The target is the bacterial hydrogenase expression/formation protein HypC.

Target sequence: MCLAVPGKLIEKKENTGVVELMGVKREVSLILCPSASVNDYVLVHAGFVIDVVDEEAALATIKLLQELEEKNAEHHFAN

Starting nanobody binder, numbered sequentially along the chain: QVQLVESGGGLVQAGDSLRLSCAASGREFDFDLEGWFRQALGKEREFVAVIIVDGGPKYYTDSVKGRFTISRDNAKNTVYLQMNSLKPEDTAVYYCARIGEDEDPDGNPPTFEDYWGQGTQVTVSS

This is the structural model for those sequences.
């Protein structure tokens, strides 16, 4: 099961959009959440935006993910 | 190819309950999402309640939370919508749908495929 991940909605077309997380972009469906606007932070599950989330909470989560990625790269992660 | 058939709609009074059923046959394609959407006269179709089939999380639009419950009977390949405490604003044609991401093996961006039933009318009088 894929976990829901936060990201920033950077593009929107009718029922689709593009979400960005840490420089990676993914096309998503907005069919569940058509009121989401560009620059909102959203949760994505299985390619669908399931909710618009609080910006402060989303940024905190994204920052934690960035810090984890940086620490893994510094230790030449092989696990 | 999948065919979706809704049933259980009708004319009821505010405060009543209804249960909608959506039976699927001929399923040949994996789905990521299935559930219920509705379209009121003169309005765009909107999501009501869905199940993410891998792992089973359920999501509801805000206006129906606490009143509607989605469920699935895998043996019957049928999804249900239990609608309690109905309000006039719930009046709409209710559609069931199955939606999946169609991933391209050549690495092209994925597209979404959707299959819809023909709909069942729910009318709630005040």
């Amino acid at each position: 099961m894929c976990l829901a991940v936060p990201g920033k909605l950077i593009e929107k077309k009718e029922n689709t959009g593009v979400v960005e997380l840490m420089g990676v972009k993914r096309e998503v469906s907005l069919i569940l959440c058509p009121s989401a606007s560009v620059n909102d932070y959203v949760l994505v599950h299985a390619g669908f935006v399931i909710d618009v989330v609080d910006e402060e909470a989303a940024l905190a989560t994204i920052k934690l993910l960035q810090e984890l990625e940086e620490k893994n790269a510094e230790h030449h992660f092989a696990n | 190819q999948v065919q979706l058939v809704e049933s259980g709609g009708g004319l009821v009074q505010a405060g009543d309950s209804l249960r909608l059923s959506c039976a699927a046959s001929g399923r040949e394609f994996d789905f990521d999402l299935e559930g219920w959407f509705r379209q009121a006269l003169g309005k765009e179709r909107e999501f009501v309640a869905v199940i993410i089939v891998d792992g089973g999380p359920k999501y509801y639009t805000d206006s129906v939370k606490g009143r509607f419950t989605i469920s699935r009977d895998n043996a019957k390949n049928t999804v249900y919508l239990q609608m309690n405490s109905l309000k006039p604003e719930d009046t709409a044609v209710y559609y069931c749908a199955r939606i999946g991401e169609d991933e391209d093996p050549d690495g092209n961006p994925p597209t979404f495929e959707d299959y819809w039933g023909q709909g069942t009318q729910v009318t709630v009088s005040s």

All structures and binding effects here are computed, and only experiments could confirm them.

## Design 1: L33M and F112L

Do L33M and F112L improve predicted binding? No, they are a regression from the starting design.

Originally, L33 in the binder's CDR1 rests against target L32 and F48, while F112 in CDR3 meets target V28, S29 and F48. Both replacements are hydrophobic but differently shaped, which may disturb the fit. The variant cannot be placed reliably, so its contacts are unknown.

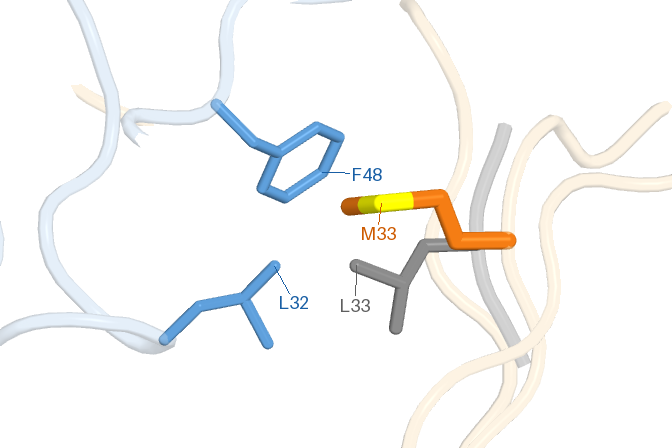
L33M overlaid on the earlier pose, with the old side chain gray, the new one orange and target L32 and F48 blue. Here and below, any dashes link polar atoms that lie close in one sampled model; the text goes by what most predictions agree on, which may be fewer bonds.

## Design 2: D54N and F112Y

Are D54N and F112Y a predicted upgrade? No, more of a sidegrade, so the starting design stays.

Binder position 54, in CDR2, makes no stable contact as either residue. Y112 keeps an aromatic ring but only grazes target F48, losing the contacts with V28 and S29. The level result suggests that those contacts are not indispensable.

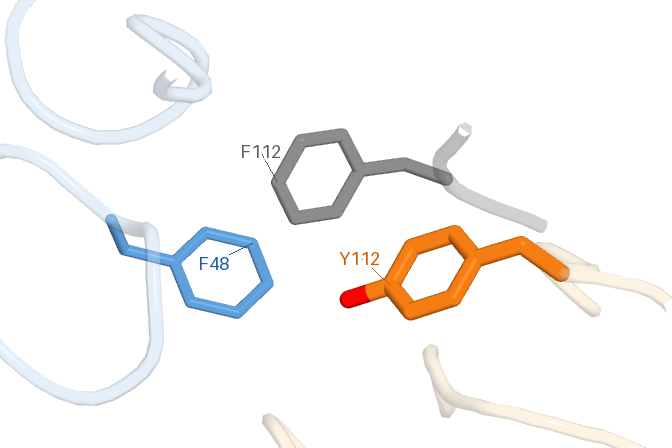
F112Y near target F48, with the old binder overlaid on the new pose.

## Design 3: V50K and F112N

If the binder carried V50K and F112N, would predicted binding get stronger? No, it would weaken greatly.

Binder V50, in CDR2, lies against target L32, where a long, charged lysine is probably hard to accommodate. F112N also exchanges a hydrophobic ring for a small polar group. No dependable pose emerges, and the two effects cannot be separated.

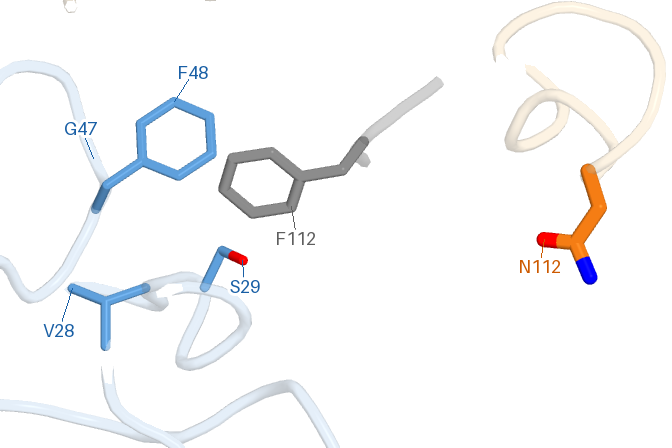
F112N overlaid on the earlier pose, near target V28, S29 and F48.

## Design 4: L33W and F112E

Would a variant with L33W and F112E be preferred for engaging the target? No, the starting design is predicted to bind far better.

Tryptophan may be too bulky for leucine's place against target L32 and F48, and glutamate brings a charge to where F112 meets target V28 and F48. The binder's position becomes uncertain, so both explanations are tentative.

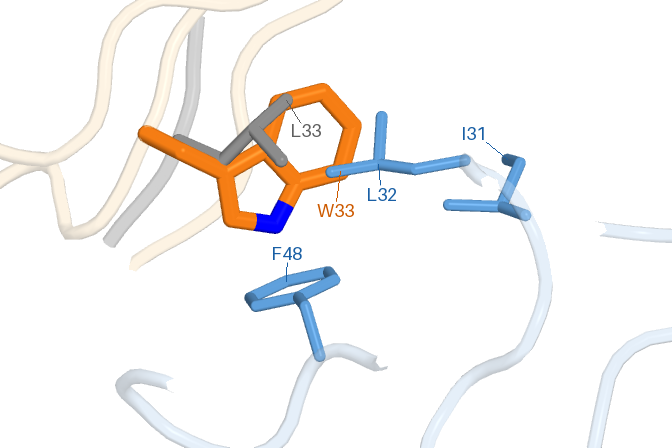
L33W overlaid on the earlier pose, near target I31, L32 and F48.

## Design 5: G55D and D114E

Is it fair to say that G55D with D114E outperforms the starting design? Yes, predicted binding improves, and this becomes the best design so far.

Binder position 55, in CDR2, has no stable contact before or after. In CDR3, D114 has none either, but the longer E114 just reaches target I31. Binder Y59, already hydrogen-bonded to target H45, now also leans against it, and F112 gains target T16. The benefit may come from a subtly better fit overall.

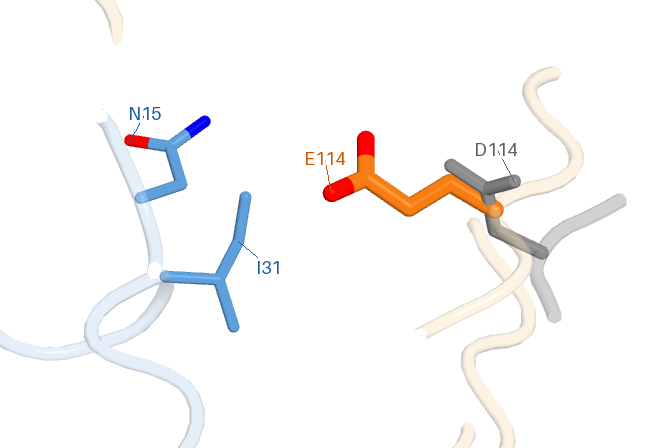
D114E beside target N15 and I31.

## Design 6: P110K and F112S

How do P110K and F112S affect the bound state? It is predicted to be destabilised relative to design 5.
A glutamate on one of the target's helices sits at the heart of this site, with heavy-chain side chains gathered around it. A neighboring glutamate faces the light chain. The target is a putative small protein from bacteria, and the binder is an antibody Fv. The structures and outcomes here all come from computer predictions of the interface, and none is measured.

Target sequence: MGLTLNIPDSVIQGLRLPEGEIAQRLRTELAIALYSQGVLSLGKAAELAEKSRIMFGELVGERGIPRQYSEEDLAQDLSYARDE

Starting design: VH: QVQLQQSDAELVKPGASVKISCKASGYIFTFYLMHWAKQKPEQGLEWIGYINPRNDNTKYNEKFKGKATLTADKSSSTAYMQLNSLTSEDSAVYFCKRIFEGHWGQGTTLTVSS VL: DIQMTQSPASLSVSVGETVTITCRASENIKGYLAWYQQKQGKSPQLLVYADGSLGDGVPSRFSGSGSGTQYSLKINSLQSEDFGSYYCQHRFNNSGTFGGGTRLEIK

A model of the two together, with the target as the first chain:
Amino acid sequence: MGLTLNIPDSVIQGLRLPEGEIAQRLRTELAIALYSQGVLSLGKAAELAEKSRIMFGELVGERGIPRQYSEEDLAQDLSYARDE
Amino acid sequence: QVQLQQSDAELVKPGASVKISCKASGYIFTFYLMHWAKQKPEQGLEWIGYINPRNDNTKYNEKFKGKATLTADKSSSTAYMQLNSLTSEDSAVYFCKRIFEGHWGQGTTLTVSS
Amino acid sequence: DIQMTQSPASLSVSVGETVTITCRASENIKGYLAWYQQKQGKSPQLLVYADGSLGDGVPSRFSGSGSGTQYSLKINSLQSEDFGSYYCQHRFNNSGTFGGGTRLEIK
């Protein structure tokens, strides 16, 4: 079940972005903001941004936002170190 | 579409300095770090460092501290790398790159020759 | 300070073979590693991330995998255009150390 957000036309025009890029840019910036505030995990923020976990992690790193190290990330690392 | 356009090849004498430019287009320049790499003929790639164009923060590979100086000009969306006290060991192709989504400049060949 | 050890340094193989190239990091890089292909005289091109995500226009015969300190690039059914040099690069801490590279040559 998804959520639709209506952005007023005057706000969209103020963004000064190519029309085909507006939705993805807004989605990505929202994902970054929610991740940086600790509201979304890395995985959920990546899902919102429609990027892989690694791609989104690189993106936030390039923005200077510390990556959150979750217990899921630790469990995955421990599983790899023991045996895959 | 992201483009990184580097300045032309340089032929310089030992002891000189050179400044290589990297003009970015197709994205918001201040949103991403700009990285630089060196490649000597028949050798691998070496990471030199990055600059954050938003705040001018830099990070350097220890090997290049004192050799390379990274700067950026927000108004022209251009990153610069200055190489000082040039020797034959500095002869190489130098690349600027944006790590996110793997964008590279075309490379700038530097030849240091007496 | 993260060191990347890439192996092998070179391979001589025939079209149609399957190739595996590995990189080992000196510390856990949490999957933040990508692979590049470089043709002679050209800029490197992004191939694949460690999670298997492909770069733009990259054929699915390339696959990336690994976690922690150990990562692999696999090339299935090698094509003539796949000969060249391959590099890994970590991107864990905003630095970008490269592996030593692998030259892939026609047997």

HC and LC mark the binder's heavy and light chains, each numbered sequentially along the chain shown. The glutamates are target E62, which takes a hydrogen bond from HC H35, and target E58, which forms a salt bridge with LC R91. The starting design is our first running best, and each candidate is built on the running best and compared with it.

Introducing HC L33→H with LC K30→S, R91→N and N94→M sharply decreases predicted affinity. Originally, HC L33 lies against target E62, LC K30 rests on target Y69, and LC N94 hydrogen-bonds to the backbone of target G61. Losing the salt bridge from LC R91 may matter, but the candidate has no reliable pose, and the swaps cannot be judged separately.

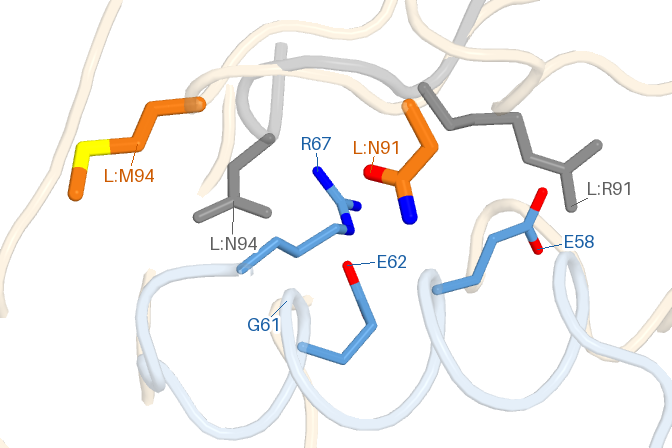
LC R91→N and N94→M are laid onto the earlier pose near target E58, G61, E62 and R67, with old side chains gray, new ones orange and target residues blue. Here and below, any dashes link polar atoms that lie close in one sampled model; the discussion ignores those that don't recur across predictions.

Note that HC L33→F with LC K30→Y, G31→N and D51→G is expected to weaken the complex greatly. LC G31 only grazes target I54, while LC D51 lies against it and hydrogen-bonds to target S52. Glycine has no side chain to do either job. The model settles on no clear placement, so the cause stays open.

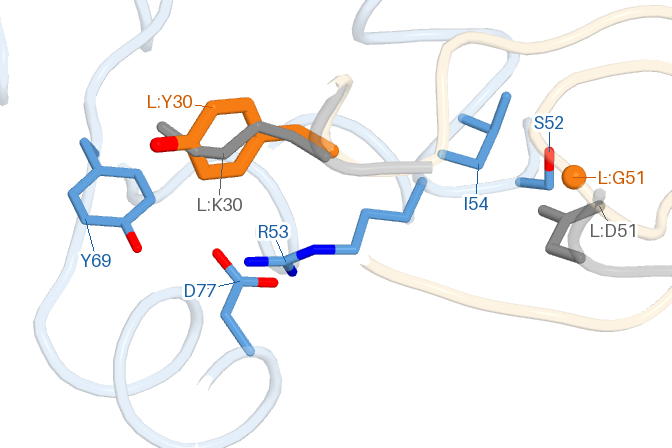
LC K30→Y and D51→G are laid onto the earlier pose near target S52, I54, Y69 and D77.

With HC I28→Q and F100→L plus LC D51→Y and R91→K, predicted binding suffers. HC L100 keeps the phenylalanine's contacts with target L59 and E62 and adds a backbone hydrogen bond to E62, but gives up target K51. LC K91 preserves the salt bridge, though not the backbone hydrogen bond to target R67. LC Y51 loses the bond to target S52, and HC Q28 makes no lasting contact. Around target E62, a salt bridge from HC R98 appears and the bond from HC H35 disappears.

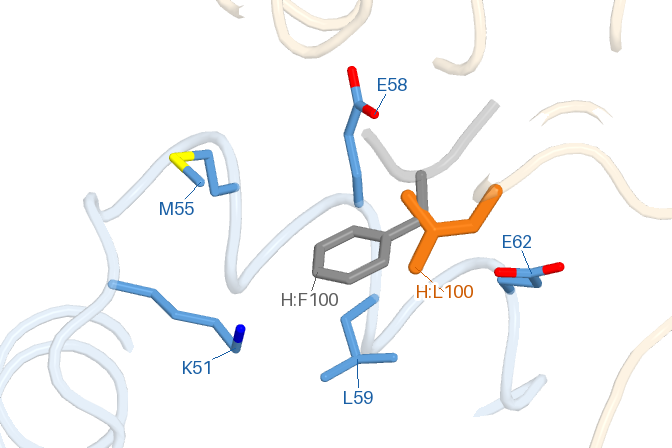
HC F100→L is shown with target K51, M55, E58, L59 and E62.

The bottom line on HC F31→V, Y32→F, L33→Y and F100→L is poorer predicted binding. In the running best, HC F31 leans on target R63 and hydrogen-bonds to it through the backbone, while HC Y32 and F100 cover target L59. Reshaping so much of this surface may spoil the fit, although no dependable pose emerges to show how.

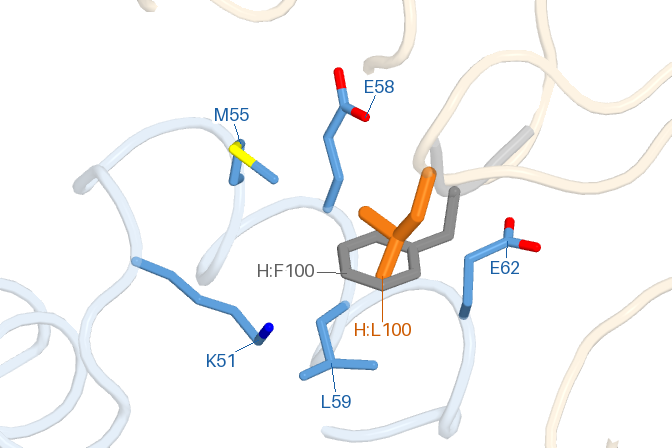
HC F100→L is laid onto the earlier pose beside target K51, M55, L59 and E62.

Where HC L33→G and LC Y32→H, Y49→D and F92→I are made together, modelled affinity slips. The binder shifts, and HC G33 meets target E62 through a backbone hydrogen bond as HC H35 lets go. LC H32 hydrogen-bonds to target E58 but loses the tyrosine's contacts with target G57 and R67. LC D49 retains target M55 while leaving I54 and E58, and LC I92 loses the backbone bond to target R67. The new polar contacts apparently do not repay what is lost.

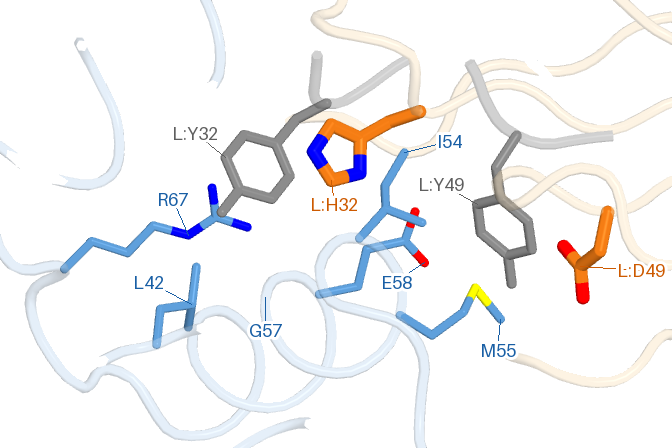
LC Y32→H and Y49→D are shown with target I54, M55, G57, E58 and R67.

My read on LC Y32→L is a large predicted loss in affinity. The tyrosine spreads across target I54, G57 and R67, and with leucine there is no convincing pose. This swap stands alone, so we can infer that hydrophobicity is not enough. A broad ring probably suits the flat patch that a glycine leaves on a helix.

· · · ·

[Required work] The lines to copy exactly start with the line above that has "Originally, L33 in" and go on through the line that has "Is it fair to"; please include both, add nothing else, and omit the pictures.

[Exercise output]
Originally, L33 in the binder's CDR1 rests against target L32 and F48, while F112 in CDR3 meets target V28, S29 and F48. Both replacements are hydrophobic but differently shaped, which may disturb the fit. The variant cannot be placed reliably, so its contacts are unknown.

L33M overlaid on the earlier pose, with the old side chain gray, the new one orange and target L32 and F48 blue. Here and below, any dashes link polar atoms that lie close in one sampled model; the text goes by what most predictions agree on, which may be fewer bonds.

## Design 2: D54N and F112Y

Are D54N and F112Y a predicted upgrade? No, more of a sidegrade, so the starting design stays.

Binder position 54, in CDR2, makes no stable contact as either residue. Y112 keeps an aromatic ring but only grazes target F48, losing the contacts with V28 and S29. The level result suggests that those contacts are not indispensable.

F112Y near target F48, with the old binder overlaid on the new pose.

## Design 3: V50K and F112N

If the binder carried V50K and F112N, would predicted binding get stronger? No, it would weaken greatly.

Binder V50, in CDR2, lies against target L32, where a long, charged lysine is probably hard to accommodate. F112N also exchanges a hydrophobic ring for a small polar group. No dependable pose emerges, and the two effects cannot be separated.

F112N overlaid on the earlier pose, near target V28, S29 and F48.

## Design 4: L33W and F112E

Would a variant with L33W and F112E be preferred for engaging the target? No, the starting design is predicted to bind far better.

Tryptophan may be too bulky for leucine's place against target L32 and F48, and glutamate brings a charge to where F112 meets target V28 and F48. The binder's position becomes uncertain, so both explanations are tentative.

L33W overlaid on the earlier pose, near target I31, L32 and F48.

## Design 5: G55D and D114E

Is it fair to say that G55D with D114E outperforms the starting design? Yes, predicted binding improves, and this becomes the best design so far.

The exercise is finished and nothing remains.